Laurence Joseph, psychologue clinicienne semble aller dans ce sens. "J’interviens dans les collèges et les lycées à Monaco depuis plusieurs années, notamment pour parler de santé mentale. Et il arrive très souvent, qu’à la fin des interventions, les élèves viennent se confier. C’est la preuve qu’à chaque fois que quelqu’un va pouvoir incarner une position marginale par rapport à la répétition des habitudes, cela va créer des effets de vérité et libérer la parole."
Son homologue Sébastien Talon rebondit alors: "Quand on est clinicien, il faut accepter que l’on ne sait rien et que c’est le patient qui doit savoir. Et il faut aussi avoir cette posture-là face à certains savoirs. Quand on est enseignant par exemple, c’est de pouvoir dire: 'Voilà les propositions que je vous fais'. Mais dans le fond c’est notre éthique du dialogue qui va nous permettre d’éviter ensemble un dogmatisme sans affirmer que tel ou tel espace est la vérité."
Pour accompagner la jeune génération dans cette quête de la vérité, une chose est primordiale: le dialogue. Mais pas que! Sébastien Talon insiste également sur un mot: "L’écoute". "L’enfant va toujours poser la question qui va déranger: "Pourquoi telle personne est comme ça?", "Pourquoi j’observe ça?". Donc l’école peut justement transmettre à partir du moment où elle sait écouter. L’enfant fait et défait l’adulte parce qu’on a tous été à sa place. Donc notre capacité à réviser l’évidence c’est aussi parfois notre capacité à retrouver la part infantile qui est en nous."

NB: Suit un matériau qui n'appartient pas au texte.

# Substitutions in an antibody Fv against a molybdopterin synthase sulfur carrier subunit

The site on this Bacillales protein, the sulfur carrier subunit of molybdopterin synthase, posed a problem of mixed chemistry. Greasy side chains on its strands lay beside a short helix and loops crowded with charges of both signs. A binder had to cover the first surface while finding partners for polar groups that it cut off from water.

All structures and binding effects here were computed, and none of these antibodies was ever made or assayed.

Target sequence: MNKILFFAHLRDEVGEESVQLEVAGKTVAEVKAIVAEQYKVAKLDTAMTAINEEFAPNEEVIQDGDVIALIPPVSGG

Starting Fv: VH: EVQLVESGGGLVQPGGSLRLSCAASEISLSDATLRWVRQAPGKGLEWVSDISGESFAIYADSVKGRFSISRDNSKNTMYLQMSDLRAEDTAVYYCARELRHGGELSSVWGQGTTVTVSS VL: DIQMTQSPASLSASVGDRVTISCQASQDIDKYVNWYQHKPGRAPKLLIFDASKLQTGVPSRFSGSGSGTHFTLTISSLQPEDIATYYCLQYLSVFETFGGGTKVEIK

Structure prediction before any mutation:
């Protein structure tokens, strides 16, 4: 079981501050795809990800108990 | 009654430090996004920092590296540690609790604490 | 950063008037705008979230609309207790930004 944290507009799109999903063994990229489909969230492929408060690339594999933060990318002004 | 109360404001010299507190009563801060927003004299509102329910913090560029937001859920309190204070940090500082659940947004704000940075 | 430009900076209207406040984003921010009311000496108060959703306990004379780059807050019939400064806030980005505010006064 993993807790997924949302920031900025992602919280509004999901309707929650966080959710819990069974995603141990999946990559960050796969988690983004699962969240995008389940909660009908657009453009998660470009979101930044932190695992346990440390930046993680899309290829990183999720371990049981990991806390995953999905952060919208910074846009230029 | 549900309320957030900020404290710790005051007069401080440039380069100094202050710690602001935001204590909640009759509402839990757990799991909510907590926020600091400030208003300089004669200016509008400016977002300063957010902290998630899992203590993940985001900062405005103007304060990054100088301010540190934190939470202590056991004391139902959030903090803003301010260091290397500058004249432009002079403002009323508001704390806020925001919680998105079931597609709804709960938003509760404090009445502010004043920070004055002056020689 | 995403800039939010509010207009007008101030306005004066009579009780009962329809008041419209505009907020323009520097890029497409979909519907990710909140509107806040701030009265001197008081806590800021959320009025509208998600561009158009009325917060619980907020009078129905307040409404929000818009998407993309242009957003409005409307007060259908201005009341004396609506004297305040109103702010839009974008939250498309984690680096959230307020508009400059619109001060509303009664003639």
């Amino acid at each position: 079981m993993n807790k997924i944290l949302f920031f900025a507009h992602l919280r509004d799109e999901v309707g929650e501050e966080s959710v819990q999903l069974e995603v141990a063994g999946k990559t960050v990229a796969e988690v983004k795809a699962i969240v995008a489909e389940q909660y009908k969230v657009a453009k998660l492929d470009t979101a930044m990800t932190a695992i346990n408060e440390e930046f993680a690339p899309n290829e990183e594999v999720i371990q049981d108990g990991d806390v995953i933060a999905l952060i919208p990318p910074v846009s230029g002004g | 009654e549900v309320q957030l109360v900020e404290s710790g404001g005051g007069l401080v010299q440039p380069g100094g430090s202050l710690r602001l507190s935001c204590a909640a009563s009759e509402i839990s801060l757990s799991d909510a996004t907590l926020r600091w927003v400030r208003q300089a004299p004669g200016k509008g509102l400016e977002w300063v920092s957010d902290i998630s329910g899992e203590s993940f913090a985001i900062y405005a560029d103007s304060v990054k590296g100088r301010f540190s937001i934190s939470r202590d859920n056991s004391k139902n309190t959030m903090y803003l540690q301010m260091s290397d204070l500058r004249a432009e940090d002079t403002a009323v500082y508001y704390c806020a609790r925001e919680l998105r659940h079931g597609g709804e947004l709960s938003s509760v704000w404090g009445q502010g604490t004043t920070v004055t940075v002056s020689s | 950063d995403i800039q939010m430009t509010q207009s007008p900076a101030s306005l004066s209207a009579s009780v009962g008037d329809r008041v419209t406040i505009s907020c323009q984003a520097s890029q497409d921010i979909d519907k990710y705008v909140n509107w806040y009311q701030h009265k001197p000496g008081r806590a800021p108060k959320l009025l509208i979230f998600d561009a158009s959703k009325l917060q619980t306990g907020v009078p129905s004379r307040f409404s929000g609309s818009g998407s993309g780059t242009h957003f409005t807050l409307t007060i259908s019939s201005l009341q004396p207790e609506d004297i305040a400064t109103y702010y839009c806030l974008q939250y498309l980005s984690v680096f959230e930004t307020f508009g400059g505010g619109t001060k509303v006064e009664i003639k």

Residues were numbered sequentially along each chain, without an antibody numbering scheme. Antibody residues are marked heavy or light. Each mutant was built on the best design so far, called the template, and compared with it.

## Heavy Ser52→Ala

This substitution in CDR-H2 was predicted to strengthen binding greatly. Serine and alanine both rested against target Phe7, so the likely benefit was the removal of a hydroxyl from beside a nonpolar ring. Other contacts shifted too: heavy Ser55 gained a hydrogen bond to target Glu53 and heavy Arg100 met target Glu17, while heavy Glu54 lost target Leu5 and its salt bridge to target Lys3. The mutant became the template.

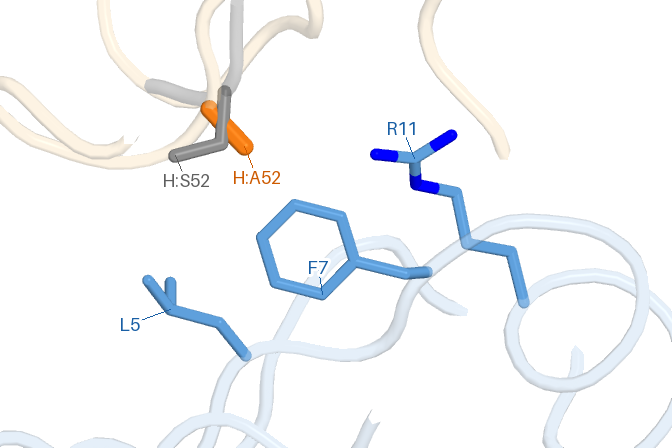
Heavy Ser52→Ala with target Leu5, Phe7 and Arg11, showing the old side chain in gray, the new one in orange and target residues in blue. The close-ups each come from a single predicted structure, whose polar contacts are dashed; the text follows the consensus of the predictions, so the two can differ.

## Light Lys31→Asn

"Déconstruire la notion d’une seule vérité"
Entre l’école et la maison, un adolescent peut rapidement glaner plusieurs vérités, plusieurs faits qui se contredisent et c’est pour cela que Marie Rose Moro, professeure en psychiatrie de l’enfant et de l’adolescent souligne un point essentiel: "La pluralité des récits". "Il y a en a forcément plusieurs et ils sont tous nécessaires. C’est un principe d’enseignement. Si on aide les adolescents à avoir plusieurs types de récits, sur la guerre d’Algérie par exemple, on déconstruit alors, par définition, la notion d’une seule vérité qui s’impose à tous. Il faut que le savoir de l’école, de la famille et de la société puissent coexister. Si ce n’est pas le cas, cela donne l’impression qu’il y a ceux qui savent et ceux qui ne savent pas, ceux qui ont un savoir légitime et ceux qui ne l’ont pas. Et à ce moment-là, on n’est pas dans la transmission."